What you should do
A complete answer lists every line of the material where the string "beside" occurs.
▬▬▬
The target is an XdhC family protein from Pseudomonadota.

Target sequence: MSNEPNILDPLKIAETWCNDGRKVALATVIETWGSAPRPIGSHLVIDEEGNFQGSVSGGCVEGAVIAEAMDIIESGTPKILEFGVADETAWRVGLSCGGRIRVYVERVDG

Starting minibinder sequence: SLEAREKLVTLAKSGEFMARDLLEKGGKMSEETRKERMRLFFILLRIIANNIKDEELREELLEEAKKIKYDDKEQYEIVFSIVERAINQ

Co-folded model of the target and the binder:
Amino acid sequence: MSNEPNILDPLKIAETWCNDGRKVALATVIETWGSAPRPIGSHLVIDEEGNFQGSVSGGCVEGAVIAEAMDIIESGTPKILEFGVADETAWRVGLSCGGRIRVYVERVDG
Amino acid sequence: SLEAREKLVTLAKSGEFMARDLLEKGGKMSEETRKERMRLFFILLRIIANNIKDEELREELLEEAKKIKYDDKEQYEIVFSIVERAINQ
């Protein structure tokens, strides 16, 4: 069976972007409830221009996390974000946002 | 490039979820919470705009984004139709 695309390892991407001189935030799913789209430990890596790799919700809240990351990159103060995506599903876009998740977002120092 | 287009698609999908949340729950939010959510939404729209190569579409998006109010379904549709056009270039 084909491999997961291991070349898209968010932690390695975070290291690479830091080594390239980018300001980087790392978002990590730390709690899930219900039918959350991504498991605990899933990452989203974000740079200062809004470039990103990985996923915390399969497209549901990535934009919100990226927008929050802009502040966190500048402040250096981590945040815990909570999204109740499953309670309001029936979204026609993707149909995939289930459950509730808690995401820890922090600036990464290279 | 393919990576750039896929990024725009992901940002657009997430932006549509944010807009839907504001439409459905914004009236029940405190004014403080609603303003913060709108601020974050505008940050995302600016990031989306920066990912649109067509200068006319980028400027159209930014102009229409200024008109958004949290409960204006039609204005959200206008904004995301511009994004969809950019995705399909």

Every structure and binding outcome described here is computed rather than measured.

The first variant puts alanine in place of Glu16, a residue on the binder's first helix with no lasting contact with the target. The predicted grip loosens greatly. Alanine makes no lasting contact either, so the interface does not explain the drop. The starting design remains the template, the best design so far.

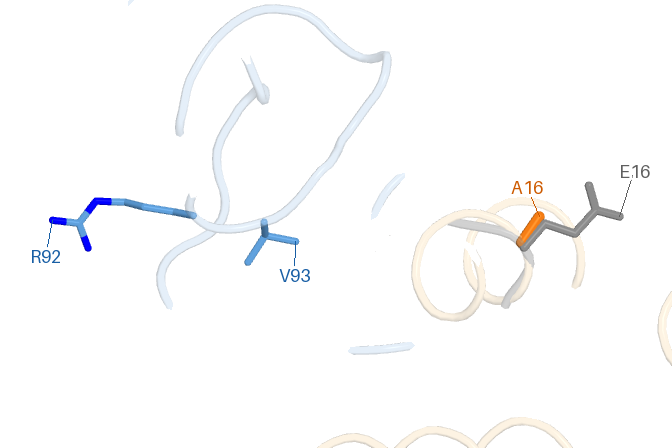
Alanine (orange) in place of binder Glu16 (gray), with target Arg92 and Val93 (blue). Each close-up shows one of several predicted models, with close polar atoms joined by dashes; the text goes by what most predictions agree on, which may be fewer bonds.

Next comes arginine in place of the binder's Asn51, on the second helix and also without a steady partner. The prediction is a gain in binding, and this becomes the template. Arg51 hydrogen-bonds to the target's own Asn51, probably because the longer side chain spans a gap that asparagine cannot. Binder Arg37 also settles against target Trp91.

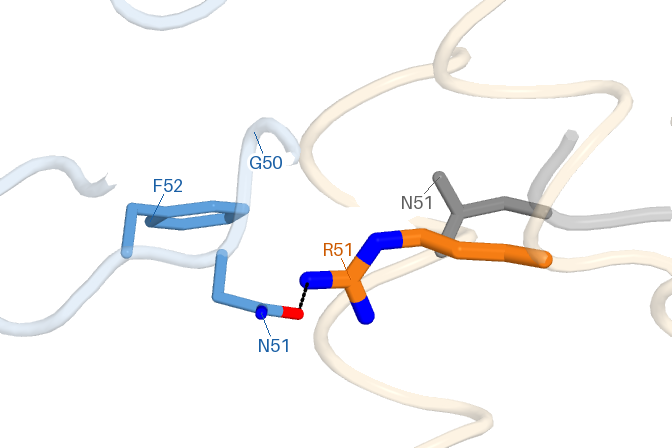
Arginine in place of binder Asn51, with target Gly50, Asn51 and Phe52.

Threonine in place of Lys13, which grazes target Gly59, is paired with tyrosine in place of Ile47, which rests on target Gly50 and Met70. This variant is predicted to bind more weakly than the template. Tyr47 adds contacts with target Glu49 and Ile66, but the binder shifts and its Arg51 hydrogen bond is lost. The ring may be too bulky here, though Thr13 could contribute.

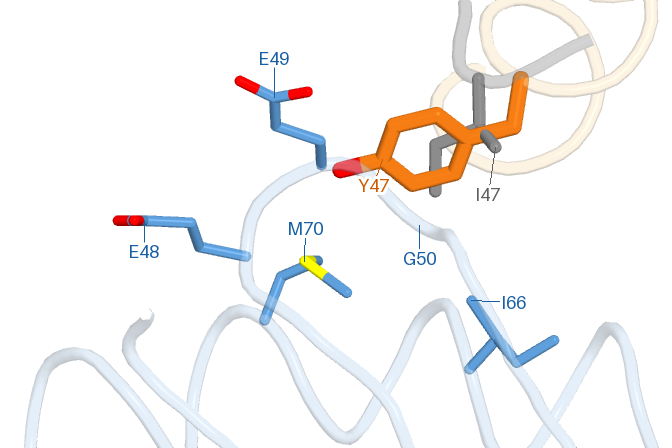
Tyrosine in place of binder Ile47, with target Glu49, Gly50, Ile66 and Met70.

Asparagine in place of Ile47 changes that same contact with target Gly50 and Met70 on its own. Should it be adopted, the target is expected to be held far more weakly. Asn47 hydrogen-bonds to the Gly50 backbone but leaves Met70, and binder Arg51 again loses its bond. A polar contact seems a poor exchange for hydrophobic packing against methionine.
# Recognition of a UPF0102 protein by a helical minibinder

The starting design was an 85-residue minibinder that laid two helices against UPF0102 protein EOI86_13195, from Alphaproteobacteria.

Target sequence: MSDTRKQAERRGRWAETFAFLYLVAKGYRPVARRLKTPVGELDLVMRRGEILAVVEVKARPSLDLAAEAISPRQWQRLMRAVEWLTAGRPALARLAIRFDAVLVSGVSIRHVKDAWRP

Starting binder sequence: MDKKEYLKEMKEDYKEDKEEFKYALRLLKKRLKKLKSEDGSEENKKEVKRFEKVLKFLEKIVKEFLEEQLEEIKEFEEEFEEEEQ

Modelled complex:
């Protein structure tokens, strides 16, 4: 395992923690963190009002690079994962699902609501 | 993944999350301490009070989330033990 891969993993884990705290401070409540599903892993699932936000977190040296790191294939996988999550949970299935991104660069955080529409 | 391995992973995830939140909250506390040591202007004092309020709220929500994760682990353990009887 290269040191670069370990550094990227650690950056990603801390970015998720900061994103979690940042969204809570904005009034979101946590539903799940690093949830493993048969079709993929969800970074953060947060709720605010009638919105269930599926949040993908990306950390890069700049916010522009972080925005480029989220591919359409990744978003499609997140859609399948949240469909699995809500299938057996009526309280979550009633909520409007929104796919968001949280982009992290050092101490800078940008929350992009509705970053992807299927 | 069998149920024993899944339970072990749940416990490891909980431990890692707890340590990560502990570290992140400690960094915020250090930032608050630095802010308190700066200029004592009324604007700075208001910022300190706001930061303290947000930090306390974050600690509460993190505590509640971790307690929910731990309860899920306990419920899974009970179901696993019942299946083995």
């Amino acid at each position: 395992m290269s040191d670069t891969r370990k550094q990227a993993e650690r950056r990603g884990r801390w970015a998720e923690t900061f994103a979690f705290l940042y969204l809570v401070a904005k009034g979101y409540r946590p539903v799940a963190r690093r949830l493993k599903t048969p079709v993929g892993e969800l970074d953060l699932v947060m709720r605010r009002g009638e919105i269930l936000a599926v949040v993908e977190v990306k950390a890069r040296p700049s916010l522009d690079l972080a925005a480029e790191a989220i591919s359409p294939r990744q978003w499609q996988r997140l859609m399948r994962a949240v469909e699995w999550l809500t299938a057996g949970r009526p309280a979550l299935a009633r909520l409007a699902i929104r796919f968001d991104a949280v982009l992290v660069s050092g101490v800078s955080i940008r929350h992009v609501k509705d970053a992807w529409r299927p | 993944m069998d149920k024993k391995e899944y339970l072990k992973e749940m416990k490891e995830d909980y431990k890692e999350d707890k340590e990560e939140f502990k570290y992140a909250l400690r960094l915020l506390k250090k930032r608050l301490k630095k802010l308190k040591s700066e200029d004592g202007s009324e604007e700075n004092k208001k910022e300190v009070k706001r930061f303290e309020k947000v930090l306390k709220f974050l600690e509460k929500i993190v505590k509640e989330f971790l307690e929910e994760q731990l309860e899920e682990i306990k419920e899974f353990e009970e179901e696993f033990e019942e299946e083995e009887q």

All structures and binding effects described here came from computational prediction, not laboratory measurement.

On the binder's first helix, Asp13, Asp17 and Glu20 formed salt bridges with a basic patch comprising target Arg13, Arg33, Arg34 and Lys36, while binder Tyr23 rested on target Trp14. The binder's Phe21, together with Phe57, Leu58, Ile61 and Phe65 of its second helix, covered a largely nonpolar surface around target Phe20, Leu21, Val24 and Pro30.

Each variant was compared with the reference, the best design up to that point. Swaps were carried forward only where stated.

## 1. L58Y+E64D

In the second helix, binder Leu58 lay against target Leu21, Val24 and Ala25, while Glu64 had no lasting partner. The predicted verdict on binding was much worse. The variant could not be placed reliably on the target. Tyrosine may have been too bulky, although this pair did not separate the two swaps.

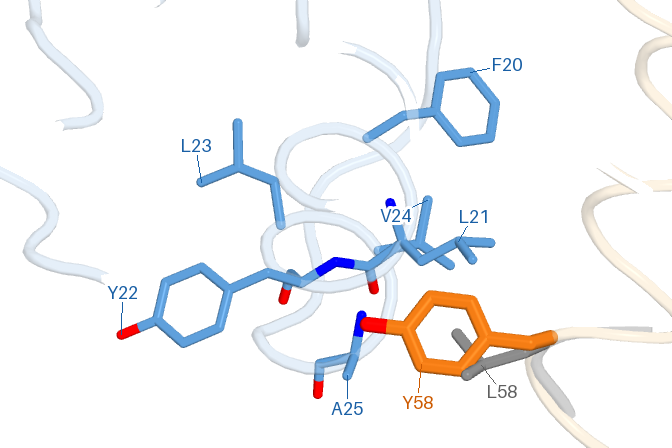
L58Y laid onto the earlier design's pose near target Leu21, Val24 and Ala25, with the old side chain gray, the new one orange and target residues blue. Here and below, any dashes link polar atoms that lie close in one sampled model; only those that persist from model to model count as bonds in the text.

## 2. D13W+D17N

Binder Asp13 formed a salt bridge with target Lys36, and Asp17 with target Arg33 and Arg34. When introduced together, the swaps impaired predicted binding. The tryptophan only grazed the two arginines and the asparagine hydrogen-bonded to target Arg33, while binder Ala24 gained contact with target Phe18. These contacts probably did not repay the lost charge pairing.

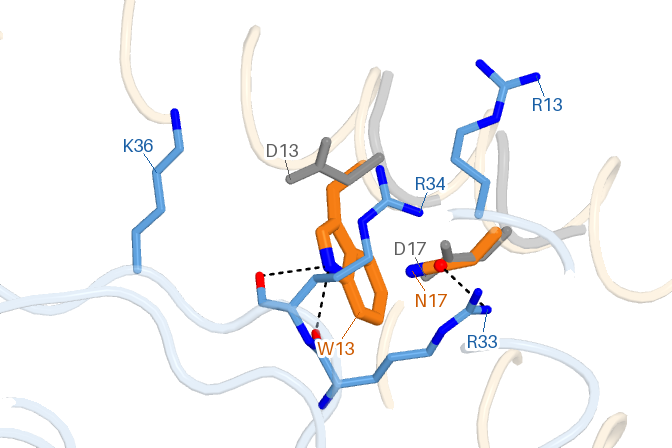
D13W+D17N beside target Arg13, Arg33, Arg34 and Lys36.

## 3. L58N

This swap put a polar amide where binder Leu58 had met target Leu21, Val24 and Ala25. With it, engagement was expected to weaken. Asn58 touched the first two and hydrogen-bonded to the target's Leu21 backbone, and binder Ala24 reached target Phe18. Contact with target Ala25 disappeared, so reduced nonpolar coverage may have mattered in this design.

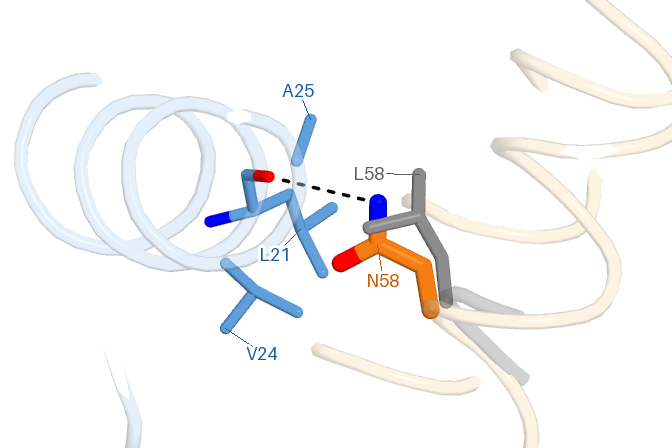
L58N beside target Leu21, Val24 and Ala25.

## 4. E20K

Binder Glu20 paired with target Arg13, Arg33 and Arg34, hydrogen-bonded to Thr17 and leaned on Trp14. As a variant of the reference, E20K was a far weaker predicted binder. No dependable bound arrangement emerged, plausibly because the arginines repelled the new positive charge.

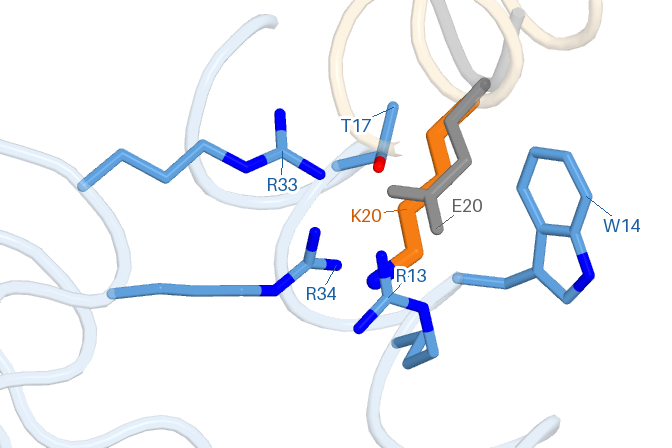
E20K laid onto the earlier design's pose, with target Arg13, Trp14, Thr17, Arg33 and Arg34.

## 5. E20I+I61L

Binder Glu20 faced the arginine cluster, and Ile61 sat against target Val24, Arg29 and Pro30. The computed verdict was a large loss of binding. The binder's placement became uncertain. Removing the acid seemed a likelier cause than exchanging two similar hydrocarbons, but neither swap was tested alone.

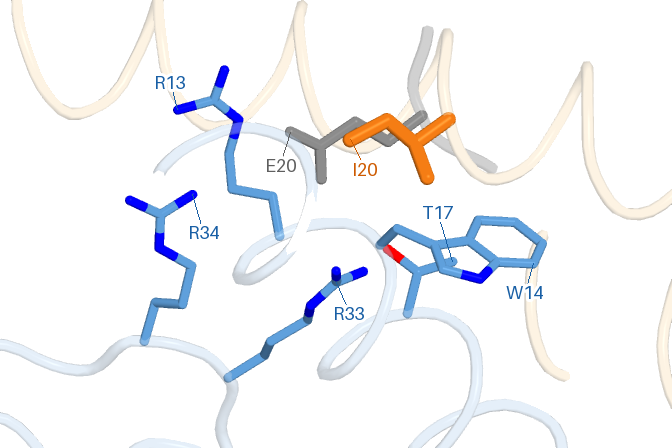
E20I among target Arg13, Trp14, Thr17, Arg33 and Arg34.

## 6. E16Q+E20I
▬▬▬
Answer to the problem
D13W+D17N beside target Arg13, Arg33, Arg34 and Lys36.
L58N beside target Leu21, Val24 and Ala25.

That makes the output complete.